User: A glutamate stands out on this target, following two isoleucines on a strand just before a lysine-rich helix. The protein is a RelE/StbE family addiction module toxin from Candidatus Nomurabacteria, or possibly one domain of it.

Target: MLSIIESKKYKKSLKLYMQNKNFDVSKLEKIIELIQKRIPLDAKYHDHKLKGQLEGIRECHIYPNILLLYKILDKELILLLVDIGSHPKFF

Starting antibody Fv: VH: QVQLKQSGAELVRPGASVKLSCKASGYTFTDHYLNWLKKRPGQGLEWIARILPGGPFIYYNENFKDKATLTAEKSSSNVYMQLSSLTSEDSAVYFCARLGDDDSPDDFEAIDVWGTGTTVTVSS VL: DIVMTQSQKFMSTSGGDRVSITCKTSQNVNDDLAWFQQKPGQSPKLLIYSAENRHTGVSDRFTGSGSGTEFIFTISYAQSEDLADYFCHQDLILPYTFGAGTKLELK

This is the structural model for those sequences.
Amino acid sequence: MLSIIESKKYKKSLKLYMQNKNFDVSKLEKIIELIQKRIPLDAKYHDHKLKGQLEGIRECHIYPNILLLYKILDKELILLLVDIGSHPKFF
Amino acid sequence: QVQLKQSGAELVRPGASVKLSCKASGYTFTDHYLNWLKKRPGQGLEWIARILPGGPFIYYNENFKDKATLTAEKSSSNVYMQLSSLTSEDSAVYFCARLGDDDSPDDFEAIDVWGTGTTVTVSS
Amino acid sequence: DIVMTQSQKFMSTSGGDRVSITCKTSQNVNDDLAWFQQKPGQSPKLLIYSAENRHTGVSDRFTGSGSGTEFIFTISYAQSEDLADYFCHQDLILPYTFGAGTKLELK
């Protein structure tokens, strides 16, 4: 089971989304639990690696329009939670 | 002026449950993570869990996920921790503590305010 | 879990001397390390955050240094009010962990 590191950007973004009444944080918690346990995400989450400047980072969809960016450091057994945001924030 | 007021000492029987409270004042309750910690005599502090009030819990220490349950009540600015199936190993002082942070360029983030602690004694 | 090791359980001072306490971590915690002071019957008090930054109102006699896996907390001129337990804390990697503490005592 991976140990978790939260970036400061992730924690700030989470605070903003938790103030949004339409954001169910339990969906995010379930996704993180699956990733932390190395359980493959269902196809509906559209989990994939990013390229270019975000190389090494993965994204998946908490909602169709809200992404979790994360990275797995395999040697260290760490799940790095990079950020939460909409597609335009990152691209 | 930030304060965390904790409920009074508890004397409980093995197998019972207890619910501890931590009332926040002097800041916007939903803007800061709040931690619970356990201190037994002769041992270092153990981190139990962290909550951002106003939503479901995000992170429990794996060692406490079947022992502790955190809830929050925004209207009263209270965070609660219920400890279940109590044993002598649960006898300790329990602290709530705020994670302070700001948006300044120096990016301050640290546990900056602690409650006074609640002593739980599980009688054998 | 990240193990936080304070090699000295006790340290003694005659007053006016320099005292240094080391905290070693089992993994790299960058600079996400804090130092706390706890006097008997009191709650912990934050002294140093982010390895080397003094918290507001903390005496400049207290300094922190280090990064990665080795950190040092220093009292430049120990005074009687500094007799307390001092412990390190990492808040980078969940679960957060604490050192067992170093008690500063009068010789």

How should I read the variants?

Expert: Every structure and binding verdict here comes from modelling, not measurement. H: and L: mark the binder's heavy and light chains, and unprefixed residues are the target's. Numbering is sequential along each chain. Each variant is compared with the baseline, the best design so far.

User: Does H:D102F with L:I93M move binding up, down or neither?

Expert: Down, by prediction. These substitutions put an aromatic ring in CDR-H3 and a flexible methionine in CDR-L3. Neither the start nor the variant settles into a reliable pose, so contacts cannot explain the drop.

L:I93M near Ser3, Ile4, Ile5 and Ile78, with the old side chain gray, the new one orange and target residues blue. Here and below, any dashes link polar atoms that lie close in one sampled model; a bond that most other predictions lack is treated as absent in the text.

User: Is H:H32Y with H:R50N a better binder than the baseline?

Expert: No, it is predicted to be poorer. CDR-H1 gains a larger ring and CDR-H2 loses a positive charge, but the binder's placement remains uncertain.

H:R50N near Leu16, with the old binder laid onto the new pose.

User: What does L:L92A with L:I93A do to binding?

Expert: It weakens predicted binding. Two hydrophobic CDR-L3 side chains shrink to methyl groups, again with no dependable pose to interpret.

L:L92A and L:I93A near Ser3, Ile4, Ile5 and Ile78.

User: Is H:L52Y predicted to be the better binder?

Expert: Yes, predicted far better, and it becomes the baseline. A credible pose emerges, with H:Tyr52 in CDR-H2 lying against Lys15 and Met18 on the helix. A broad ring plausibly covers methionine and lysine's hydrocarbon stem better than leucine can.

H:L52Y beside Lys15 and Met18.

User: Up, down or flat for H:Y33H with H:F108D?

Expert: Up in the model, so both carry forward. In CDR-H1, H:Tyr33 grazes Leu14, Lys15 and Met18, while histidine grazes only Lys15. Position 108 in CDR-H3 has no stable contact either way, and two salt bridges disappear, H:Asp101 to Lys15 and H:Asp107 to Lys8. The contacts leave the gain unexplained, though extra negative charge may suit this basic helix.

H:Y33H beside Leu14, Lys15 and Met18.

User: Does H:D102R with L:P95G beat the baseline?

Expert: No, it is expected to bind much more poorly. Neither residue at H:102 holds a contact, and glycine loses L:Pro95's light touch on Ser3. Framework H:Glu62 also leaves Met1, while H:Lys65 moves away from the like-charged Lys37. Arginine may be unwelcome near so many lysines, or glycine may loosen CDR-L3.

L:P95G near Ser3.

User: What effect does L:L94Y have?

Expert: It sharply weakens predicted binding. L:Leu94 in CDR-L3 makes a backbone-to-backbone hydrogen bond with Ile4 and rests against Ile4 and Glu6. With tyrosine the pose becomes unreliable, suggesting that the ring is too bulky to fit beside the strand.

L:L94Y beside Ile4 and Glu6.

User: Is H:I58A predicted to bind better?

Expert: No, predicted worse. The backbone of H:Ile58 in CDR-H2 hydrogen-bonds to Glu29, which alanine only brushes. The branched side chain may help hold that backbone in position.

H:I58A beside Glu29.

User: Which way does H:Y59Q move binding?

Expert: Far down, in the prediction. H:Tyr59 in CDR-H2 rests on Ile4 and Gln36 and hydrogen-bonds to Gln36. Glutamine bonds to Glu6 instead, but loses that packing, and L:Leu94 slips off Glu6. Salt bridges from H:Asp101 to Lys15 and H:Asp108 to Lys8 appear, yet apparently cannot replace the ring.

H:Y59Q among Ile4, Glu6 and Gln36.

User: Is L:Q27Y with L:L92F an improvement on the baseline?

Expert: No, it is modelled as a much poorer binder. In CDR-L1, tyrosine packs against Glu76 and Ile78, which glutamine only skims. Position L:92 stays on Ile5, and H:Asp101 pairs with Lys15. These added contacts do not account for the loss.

········

● WHAT NEEDS TO BE DONE: From the material above, set down exactly the lines between the line holding "H:Y33H beside Leu14, Lys15 and Met18." and the line holding "User: Does H:D102R", inclusive. Include nothing else.

● WRITTEN ANSWER:
H:Y33H beside Leu14, Lys15 and Met18.

User: Does H:D102R with L:P95G beat the baseline?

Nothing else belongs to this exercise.